Items listed in a dataset:
* * * * *
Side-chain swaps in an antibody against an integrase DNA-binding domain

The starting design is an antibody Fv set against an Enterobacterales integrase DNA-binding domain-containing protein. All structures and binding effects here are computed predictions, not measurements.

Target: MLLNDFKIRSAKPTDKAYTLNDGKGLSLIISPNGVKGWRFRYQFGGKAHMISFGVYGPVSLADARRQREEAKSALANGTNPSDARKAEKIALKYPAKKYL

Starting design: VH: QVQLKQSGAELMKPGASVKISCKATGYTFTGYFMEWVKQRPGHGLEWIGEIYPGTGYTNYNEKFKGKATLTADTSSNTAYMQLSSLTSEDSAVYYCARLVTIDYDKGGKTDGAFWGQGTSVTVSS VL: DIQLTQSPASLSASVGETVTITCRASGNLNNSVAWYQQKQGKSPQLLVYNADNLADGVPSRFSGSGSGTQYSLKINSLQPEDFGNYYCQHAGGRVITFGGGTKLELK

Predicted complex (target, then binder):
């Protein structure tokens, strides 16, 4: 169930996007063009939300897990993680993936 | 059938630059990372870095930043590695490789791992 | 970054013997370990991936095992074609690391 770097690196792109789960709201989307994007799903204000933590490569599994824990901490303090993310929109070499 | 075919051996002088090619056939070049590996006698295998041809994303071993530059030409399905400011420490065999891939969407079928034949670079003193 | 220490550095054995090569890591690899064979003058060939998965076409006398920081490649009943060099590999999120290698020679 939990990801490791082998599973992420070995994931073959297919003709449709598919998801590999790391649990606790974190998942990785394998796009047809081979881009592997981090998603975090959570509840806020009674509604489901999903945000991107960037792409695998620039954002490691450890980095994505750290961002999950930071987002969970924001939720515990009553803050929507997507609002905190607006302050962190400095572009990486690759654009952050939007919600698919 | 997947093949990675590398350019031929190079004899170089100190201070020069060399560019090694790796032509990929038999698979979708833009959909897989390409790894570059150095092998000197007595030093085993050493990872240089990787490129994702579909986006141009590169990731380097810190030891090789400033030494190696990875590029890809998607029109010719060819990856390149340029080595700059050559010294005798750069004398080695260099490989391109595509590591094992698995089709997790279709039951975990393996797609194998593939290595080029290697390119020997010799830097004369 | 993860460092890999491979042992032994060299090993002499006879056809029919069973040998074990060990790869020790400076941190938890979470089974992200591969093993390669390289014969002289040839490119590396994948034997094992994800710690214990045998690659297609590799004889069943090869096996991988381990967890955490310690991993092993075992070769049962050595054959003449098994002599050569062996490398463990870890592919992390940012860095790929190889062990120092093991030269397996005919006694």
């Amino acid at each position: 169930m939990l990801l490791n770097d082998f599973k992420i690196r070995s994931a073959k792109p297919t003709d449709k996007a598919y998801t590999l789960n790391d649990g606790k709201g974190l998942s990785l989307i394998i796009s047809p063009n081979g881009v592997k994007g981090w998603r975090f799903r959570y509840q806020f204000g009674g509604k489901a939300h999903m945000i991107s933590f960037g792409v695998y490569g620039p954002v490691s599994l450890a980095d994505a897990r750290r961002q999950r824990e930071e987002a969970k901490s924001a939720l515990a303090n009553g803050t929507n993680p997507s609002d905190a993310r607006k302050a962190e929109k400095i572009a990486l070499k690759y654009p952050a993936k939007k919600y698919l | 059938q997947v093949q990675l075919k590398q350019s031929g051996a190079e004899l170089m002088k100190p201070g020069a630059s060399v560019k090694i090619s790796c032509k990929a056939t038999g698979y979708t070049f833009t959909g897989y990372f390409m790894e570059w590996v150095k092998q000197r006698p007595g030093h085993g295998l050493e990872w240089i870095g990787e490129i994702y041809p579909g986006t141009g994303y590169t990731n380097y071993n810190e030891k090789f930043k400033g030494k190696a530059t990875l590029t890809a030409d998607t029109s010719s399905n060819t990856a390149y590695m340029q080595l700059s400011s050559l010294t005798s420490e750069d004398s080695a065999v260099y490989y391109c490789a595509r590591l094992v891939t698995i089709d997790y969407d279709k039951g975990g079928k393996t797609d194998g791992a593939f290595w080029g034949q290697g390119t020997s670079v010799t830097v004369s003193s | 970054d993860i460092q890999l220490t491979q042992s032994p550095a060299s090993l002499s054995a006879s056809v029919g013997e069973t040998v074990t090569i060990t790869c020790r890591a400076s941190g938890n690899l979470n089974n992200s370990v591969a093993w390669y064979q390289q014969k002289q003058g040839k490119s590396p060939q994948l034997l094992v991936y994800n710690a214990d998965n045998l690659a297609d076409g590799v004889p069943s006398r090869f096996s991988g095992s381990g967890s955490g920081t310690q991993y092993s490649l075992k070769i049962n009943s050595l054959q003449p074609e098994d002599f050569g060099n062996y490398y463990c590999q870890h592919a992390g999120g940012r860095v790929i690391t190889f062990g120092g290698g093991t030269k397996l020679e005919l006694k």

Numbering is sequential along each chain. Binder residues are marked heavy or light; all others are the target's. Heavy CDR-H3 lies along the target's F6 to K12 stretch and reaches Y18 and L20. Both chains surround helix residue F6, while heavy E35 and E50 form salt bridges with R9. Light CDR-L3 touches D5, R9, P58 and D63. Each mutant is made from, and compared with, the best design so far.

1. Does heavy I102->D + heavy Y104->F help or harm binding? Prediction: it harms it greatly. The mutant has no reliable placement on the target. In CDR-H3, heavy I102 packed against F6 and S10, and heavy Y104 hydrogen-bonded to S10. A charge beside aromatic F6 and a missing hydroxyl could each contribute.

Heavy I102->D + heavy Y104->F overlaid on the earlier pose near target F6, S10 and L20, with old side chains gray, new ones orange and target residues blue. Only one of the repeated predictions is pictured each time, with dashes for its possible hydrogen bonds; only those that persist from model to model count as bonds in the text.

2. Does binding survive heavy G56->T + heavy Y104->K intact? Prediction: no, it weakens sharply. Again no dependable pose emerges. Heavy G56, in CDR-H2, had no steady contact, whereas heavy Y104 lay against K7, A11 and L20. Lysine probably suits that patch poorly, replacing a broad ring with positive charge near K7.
* * * * *
:: Task requirements ::
Whenever a line holds "integrase", it counts; state the total for the records and add nothing.

:: Answer space ::
2